__PROBLEM__.
Go through the records and copy each line where the string "User" occurs.

━━━ MATERIAL FOR THIS TASK ━━━

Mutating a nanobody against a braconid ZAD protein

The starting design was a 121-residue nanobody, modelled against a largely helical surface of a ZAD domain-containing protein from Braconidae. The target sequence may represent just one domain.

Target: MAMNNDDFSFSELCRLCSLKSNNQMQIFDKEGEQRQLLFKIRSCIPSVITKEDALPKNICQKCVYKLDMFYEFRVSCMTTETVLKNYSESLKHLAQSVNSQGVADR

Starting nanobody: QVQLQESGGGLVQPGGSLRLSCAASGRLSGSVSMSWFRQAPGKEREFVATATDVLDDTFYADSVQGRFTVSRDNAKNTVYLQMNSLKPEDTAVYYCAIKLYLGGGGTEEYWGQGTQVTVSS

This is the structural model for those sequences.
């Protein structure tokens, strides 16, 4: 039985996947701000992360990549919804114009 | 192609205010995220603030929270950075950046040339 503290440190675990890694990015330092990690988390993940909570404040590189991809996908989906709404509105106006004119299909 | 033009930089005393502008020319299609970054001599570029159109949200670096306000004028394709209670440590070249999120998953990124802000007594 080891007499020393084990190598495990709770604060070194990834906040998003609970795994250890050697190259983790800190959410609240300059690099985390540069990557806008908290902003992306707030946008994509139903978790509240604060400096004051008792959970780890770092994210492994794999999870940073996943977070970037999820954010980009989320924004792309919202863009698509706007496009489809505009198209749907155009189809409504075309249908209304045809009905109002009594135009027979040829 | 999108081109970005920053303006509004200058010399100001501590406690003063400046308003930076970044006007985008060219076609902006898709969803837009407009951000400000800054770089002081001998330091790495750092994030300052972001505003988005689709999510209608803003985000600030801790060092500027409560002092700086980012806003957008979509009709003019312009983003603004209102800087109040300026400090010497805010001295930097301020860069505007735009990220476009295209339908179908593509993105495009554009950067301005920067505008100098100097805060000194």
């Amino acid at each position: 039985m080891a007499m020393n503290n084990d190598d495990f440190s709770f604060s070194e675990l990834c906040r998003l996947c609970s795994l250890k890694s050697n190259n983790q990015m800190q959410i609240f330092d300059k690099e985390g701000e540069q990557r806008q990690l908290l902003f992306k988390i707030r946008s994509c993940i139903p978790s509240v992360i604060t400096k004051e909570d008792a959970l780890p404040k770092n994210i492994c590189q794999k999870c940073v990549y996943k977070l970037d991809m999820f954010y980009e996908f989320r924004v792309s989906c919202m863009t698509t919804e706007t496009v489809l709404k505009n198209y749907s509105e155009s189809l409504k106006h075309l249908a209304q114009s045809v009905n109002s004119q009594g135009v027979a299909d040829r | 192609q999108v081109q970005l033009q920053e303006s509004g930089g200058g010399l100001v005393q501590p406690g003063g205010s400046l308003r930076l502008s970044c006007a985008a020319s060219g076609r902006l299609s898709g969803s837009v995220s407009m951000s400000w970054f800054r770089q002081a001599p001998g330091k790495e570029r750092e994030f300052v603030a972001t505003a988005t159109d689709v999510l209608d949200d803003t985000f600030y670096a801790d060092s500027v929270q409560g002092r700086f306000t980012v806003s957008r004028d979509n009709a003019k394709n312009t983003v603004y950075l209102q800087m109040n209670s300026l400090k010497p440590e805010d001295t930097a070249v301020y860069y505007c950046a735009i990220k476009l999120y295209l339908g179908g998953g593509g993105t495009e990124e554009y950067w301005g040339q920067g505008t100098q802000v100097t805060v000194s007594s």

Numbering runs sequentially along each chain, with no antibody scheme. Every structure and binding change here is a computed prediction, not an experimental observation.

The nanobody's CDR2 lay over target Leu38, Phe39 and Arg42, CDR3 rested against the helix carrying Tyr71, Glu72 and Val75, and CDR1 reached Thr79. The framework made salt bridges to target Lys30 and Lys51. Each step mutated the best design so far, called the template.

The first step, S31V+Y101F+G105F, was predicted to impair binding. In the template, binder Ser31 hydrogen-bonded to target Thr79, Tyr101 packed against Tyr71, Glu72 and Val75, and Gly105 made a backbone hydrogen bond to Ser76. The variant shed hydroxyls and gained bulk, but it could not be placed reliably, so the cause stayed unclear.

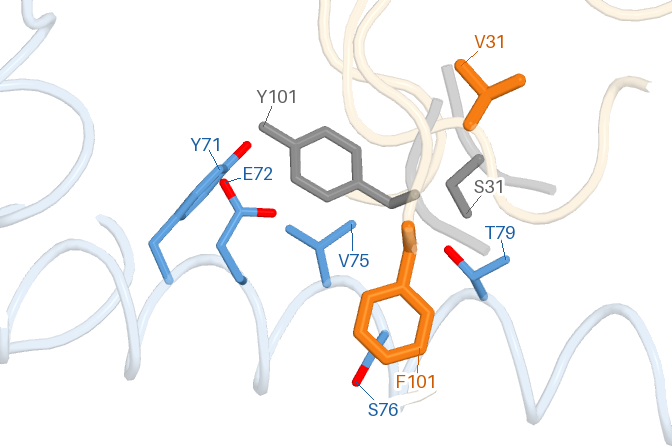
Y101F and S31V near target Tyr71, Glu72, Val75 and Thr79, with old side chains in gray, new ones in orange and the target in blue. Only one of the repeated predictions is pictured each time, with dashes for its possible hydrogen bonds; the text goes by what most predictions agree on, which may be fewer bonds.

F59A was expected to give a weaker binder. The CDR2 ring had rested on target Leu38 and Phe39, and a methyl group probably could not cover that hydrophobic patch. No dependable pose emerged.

━━━
━━━ MATERIAL FOR THIS TASK ━━━

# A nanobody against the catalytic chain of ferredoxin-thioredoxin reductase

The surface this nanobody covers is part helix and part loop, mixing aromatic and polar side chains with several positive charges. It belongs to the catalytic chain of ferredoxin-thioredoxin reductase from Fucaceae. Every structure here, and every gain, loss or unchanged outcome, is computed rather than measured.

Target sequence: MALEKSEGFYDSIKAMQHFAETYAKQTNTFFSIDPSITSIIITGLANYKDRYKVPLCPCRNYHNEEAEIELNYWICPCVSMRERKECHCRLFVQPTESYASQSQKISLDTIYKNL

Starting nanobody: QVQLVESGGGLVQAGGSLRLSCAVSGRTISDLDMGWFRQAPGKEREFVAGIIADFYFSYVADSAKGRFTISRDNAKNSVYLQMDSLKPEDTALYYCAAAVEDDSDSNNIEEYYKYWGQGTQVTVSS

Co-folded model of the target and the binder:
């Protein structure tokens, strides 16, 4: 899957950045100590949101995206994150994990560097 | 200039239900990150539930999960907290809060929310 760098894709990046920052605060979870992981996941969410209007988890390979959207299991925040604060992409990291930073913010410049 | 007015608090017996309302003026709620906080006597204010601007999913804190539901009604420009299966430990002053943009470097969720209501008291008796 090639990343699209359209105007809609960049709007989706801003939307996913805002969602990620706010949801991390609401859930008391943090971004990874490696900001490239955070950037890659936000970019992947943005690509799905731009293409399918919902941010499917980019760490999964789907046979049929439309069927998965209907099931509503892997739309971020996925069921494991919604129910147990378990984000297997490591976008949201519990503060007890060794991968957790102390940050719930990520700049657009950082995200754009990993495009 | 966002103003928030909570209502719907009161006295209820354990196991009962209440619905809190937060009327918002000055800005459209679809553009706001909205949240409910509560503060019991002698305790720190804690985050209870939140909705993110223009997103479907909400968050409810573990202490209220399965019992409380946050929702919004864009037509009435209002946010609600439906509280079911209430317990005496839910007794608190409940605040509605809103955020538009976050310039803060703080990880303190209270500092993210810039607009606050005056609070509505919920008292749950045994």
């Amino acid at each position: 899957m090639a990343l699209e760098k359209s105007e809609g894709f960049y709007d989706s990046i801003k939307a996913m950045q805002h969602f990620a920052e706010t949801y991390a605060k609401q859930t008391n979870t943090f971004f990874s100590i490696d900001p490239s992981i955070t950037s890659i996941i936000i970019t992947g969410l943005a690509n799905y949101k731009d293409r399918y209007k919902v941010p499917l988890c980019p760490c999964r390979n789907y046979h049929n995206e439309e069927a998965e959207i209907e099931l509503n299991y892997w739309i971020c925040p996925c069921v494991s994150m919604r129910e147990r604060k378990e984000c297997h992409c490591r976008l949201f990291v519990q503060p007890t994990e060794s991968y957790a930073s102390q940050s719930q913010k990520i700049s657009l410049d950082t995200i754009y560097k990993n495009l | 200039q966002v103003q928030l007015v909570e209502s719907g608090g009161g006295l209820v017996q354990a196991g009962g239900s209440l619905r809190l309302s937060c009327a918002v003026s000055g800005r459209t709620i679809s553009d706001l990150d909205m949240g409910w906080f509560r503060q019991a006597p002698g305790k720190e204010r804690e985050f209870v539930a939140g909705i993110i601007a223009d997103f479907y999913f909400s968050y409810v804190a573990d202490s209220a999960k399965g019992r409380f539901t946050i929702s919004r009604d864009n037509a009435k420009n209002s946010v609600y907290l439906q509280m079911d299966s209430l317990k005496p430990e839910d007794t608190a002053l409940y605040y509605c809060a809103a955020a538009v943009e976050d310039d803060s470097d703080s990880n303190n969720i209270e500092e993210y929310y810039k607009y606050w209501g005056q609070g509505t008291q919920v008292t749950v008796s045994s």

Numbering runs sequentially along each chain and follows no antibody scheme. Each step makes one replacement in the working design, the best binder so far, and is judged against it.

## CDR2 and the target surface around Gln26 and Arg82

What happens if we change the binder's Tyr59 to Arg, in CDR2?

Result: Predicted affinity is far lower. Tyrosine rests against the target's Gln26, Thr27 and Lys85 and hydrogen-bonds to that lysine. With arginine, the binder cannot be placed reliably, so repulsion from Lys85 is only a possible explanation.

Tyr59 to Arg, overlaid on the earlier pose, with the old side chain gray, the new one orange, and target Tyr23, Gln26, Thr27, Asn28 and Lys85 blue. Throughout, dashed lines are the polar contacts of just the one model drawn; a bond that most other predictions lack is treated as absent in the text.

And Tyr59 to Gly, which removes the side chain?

━━━
━━━ MATERIAL FOR THIS TASK ━━━

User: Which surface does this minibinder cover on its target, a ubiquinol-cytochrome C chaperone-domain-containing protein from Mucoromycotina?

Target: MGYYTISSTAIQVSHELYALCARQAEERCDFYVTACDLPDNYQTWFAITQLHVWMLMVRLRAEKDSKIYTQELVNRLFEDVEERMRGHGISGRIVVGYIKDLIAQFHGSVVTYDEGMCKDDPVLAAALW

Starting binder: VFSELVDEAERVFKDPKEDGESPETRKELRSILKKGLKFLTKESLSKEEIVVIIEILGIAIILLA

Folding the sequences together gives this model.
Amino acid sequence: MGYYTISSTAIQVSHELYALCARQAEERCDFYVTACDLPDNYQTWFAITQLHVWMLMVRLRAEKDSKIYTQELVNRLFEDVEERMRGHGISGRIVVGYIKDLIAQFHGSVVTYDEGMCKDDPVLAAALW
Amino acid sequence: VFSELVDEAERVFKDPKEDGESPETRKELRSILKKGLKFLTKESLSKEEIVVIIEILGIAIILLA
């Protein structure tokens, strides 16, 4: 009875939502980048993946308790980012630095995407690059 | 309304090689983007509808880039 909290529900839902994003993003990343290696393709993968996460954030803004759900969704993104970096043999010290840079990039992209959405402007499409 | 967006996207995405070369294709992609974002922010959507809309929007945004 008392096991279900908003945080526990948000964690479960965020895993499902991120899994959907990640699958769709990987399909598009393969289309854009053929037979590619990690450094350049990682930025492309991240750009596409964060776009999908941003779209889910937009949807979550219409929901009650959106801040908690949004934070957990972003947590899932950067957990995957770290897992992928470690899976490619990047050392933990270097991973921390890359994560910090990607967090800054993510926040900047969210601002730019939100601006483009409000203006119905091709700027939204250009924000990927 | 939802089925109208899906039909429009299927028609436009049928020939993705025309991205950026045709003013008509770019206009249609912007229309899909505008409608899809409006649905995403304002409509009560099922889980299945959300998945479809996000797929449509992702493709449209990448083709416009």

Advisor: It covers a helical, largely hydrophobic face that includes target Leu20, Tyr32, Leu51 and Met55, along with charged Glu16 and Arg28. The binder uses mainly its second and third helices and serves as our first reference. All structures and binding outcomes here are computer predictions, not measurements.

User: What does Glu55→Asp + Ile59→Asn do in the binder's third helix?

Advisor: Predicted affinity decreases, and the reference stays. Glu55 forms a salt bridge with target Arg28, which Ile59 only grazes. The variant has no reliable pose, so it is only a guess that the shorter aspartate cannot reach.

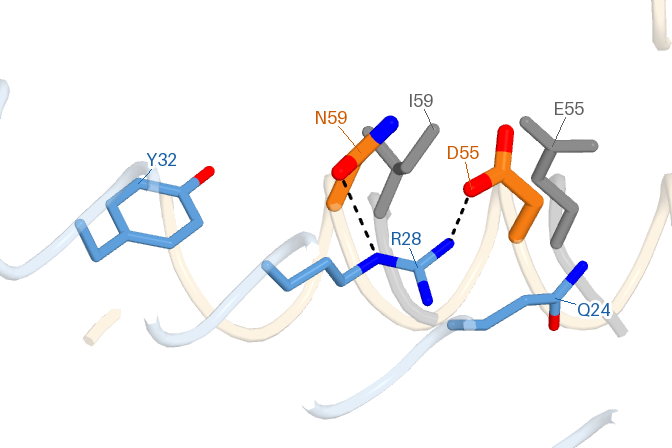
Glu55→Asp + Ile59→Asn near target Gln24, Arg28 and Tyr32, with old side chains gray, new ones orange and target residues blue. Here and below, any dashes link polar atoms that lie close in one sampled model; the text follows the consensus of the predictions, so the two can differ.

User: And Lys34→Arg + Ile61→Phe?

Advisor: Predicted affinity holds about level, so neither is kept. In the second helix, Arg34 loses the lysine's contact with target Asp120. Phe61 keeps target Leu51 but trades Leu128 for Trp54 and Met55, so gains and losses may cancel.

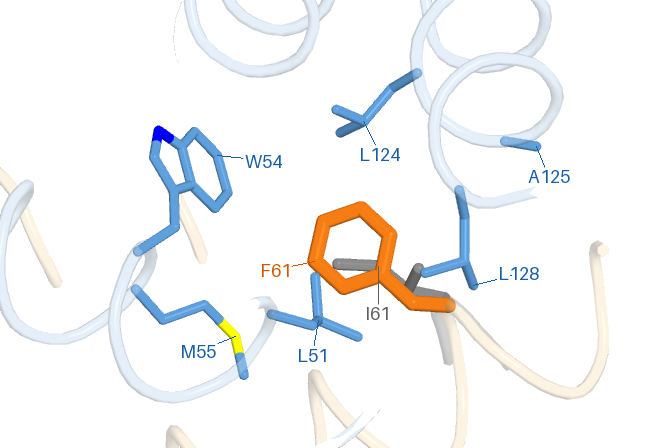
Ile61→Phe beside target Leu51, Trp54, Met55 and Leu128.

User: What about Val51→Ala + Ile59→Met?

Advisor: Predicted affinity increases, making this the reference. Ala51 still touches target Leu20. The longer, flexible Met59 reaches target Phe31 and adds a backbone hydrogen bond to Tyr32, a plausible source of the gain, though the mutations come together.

━━━

__ANSWER BELOW__.
User: Which surface does this minibinder cover on its target, a ubiquinol-cytochrome C chaperone-domain-containing protein from Mucoromycotina?
User: What does Glu55→Asp + Ile59→Asn do in the binder's third helix?
User: And Lys34→Arg + Ile61→Phe?
User: What about Val51→Ala + Ile59→Met?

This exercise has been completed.